Directions - Provide an exact copy of the lines from the beginning of the records through the line that includes "The target is a catalase-related", and of no others.

Given data -
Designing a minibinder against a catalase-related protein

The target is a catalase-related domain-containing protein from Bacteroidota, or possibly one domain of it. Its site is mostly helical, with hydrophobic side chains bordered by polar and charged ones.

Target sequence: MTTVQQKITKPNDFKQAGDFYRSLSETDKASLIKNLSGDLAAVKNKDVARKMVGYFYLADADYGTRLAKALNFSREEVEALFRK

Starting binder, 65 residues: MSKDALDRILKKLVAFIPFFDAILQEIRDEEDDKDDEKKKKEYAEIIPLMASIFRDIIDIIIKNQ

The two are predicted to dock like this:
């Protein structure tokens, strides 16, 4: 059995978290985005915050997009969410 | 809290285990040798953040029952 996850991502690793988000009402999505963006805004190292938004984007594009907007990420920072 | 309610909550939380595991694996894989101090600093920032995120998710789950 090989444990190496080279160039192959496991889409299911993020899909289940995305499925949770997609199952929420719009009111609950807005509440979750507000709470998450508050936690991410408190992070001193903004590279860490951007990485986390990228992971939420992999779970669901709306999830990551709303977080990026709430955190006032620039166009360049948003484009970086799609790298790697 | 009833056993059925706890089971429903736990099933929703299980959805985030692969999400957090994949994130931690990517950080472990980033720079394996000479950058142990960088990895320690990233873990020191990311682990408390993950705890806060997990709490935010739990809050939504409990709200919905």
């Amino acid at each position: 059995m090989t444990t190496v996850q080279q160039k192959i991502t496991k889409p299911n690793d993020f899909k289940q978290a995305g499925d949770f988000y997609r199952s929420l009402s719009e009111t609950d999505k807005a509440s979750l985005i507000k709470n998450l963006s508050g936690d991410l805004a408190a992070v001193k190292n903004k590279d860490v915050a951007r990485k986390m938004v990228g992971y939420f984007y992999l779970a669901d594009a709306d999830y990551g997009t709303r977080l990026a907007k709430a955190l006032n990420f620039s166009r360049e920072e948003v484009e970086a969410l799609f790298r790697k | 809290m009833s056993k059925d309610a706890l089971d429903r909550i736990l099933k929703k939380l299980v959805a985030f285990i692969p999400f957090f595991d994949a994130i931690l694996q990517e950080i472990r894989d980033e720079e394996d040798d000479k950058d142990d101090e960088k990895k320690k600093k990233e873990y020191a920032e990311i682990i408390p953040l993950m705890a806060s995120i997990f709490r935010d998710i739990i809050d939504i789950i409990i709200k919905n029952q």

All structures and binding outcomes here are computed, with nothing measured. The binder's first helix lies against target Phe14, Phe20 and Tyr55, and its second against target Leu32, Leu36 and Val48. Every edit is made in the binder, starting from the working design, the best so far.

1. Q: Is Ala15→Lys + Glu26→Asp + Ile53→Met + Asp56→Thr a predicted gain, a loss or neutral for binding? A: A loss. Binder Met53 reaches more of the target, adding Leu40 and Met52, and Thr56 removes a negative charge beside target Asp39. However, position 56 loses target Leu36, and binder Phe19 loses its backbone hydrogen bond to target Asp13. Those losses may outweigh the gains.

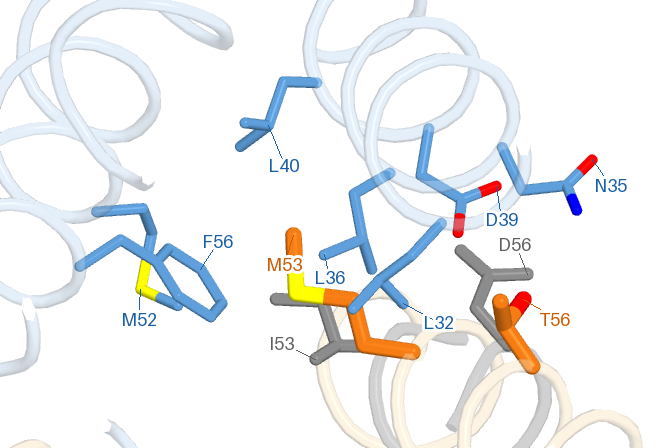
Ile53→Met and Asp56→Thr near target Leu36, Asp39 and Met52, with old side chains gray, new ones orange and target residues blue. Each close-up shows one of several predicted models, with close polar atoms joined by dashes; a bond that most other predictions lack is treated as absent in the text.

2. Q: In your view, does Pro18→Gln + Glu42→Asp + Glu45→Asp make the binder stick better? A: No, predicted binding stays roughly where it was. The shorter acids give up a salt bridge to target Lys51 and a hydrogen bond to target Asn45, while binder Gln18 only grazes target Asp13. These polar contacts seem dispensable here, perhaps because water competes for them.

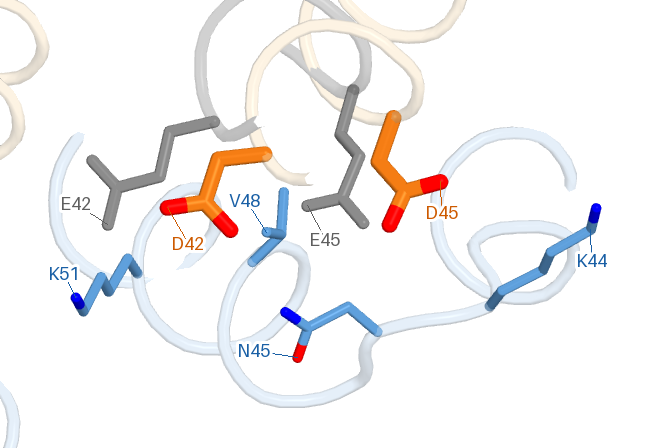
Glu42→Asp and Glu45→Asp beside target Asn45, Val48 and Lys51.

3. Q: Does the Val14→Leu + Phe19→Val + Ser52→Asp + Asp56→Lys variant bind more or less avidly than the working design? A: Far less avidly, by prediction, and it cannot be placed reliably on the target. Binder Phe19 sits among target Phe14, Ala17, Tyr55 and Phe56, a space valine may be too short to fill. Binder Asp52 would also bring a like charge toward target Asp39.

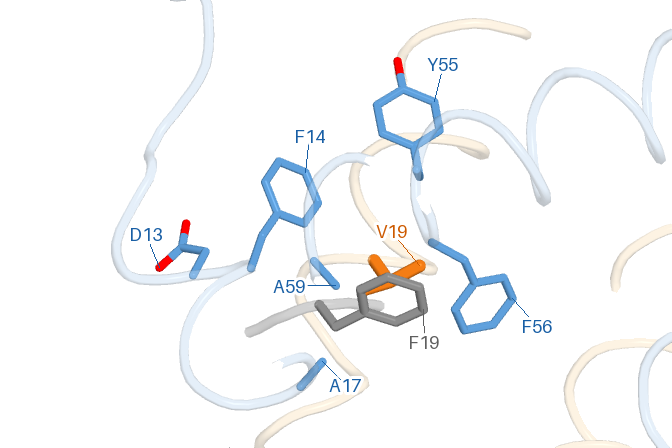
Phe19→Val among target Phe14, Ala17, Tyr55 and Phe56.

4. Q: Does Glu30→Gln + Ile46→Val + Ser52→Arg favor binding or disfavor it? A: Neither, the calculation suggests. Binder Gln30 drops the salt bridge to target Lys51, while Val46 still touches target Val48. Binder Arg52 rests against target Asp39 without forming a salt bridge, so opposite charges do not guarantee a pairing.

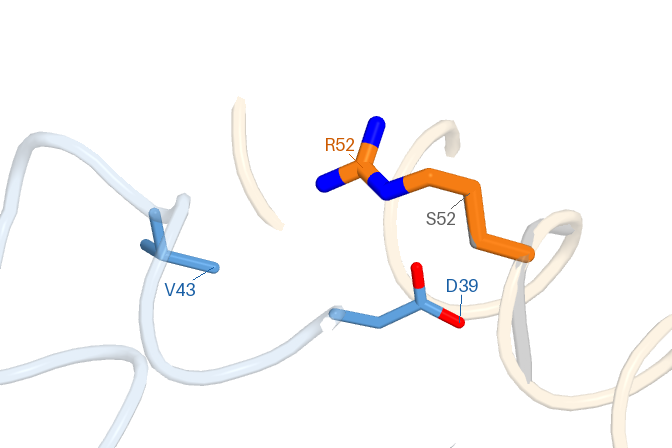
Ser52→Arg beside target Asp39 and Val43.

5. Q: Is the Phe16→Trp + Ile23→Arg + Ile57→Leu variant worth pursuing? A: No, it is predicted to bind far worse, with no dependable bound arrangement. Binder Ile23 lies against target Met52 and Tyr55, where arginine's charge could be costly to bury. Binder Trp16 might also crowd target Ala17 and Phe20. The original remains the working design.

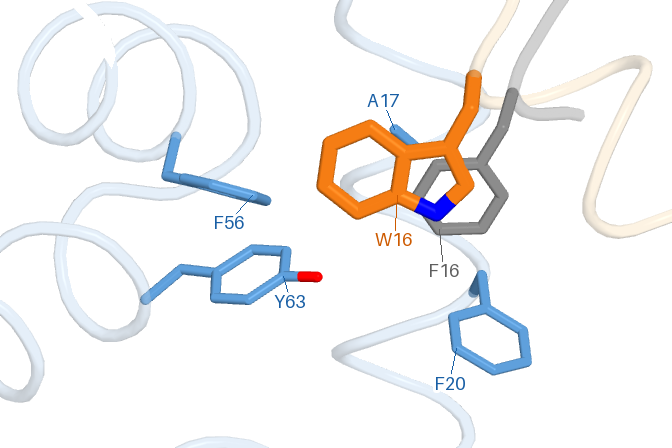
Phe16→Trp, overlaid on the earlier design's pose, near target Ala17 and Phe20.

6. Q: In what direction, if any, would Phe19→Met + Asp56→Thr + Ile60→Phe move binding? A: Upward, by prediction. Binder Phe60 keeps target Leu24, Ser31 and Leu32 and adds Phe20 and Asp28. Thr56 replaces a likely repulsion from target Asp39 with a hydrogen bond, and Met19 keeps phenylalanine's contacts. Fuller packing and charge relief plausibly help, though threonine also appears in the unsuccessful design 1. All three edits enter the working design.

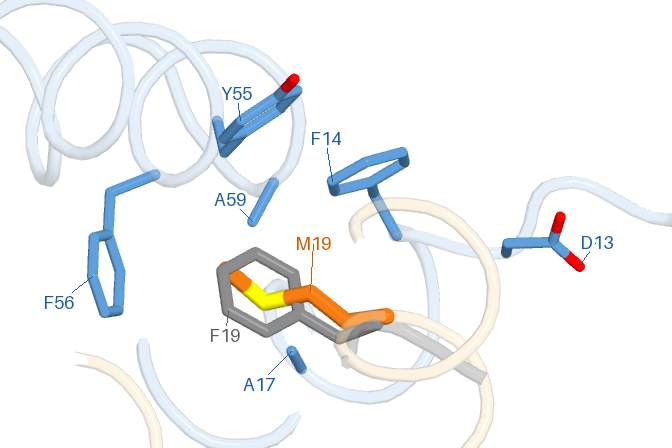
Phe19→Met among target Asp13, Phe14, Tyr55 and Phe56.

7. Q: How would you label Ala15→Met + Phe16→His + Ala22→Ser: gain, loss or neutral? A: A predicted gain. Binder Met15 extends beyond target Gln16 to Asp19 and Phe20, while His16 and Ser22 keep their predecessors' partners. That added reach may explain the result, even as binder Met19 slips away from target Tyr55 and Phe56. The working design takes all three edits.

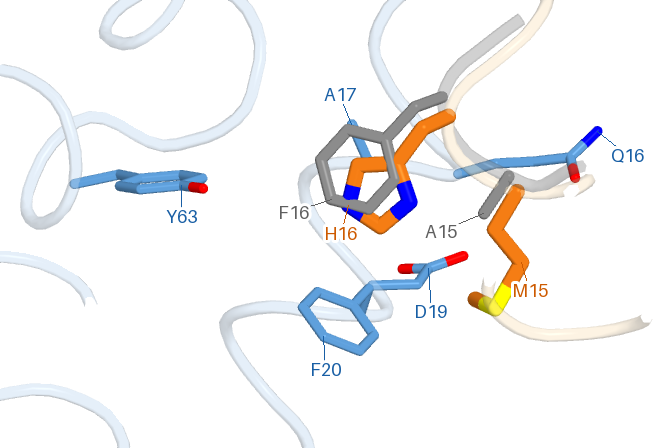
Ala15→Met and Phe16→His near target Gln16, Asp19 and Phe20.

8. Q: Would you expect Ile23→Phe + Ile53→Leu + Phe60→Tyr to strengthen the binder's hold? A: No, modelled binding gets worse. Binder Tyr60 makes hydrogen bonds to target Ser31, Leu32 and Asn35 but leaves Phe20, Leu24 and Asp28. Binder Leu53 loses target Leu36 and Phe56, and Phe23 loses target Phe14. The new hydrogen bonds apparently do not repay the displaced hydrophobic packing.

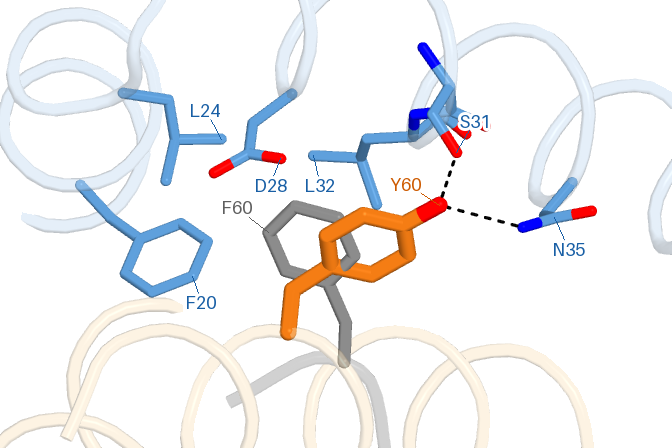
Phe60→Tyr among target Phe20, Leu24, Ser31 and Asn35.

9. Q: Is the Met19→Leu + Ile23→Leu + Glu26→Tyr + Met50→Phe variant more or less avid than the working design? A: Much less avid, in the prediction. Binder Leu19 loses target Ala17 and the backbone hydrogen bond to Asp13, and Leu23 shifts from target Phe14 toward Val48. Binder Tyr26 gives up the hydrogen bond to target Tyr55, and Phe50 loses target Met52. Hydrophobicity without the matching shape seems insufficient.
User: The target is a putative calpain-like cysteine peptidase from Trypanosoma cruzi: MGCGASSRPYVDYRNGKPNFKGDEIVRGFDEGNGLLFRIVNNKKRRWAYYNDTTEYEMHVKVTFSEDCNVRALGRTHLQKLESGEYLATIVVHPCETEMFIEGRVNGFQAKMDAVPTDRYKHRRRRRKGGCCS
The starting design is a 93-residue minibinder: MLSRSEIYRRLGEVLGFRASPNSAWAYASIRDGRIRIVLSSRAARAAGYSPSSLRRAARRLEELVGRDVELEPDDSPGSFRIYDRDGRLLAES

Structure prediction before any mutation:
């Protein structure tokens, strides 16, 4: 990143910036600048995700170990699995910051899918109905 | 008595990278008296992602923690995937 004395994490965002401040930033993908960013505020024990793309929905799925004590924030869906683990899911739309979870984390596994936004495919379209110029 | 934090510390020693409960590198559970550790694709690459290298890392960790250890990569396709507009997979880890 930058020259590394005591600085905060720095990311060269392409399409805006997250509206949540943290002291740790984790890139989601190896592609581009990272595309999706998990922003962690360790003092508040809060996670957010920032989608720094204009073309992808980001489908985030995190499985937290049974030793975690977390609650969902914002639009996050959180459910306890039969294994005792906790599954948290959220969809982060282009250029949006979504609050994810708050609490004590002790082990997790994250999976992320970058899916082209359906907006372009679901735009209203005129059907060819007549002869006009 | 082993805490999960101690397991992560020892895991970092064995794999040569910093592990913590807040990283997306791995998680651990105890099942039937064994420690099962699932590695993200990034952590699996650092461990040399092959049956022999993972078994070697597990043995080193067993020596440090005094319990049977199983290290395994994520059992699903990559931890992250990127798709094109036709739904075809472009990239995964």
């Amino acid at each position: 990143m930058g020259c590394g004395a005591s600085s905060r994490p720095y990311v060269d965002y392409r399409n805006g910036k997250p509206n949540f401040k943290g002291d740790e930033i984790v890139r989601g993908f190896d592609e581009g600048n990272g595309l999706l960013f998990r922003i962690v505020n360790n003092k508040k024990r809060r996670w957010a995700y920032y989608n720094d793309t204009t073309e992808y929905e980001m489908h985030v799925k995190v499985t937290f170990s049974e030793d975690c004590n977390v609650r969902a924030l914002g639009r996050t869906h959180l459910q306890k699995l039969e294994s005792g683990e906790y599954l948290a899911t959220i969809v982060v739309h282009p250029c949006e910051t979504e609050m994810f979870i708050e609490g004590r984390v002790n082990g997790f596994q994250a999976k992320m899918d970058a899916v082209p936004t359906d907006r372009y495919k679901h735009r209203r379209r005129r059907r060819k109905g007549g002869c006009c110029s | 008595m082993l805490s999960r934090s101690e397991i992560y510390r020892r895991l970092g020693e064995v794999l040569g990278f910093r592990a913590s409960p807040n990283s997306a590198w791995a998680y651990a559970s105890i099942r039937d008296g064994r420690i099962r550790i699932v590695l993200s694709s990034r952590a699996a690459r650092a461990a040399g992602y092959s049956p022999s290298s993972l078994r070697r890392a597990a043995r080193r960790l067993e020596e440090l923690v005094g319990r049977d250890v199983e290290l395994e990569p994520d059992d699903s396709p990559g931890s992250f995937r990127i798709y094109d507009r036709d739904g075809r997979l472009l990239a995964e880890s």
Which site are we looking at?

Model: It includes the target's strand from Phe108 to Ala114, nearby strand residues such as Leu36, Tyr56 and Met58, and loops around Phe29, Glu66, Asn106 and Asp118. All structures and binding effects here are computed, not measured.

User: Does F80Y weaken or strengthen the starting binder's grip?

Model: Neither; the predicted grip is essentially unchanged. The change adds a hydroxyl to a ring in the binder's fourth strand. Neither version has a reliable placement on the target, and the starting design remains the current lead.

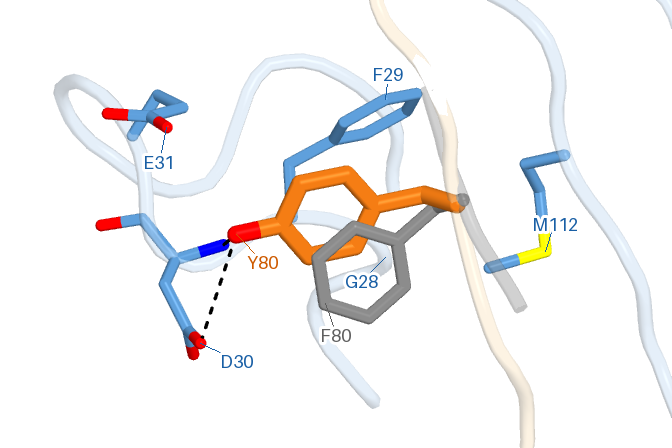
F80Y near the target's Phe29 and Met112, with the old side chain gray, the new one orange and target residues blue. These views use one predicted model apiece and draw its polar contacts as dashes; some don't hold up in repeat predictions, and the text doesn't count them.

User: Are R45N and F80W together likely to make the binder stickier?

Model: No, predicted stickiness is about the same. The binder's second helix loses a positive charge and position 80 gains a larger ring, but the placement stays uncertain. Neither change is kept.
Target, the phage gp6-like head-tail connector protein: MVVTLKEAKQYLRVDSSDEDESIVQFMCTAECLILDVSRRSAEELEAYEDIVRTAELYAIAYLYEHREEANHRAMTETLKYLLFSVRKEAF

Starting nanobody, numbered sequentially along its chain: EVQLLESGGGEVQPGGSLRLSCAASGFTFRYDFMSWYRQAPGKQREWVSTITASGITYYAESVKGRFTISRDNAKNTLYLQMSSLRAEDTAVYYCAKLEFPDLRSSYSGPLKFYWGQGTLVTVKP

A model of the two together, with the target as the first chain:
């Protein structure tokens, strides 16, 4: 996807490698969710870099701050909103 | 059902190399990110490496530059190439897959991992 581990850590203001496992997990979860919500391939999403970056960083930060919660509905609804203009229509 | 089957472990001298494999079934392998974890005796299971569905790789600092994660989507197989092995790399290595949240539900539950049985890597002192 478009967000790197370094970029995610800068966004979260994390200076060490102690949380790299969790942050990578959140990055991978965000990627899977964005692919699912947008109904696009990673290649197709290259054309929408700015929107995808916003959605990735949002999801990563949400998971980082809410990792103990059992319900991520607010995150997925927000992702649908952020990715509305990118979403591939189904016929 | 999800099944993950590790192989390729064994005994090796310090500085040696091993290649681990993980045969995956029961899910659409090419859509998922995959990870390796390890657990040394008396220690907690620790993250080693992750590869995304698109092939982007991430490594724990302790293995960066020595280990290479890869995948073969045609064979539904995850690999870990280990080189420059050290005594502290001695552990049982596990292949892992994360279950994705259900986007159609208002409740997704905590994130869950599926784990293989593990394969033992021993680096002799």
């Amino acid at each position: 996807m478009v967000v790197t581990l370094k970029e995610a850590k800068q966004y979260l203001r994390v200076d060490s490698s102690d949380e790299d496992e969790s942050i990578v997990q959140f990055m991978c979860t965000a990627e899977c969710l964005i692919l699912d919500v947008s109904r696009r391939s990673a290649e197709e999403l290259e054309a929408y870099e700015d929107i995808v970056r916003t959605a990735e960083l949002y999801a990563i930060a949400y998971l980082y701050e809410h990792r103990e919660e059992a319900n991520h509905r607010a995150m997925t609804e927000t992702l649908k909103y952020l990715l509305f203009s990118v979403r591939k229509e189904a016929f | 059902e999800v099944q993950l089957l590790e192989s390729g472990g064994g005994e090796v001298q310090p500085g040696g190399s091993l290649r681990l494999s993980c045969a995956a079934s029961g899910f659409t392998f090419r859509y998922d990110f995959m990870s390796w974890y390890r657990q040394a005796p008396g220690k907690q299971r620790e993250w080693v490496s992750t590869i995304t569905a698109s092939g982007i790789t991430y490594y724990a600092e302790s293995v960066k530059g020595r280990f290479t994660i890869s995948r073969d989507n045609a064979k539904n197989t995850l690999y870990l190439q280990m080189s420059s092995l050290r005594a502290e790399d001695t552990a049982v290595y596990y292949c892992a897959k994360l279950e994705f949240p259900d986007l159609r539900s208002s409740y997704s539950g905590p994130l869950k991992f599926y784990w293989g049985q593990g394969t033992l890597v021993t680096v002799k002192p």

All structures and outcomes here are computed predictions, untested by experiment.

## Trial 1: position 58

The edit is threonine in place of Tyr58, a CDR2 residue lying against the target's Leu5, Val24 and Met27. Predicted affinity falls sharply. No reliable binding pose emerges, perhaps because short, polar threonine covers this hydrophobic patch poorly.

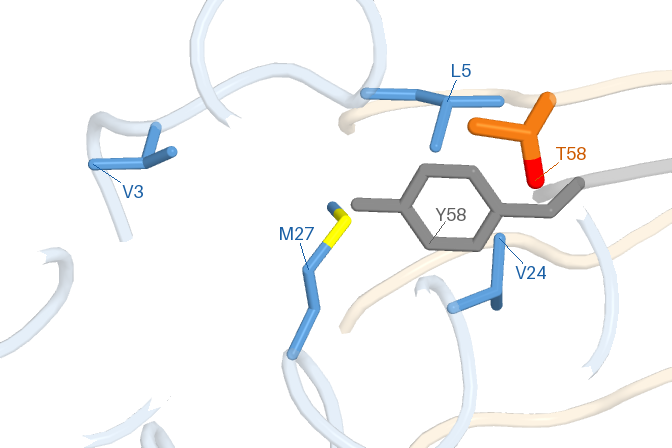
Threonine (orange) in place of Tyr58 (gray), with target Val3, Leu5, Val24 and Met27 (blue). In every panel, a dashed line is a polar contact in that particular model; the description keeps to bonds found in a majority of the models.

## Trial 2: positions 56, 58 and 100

Output of the task -
Designing a minibinder against a catalase-related protein

The target is a catalase-related domain-containing protein from Bacteroidota, or possibly one domain of it. Its site is mostly helical, with hydrophobic side chains bordered by polar and charged ones.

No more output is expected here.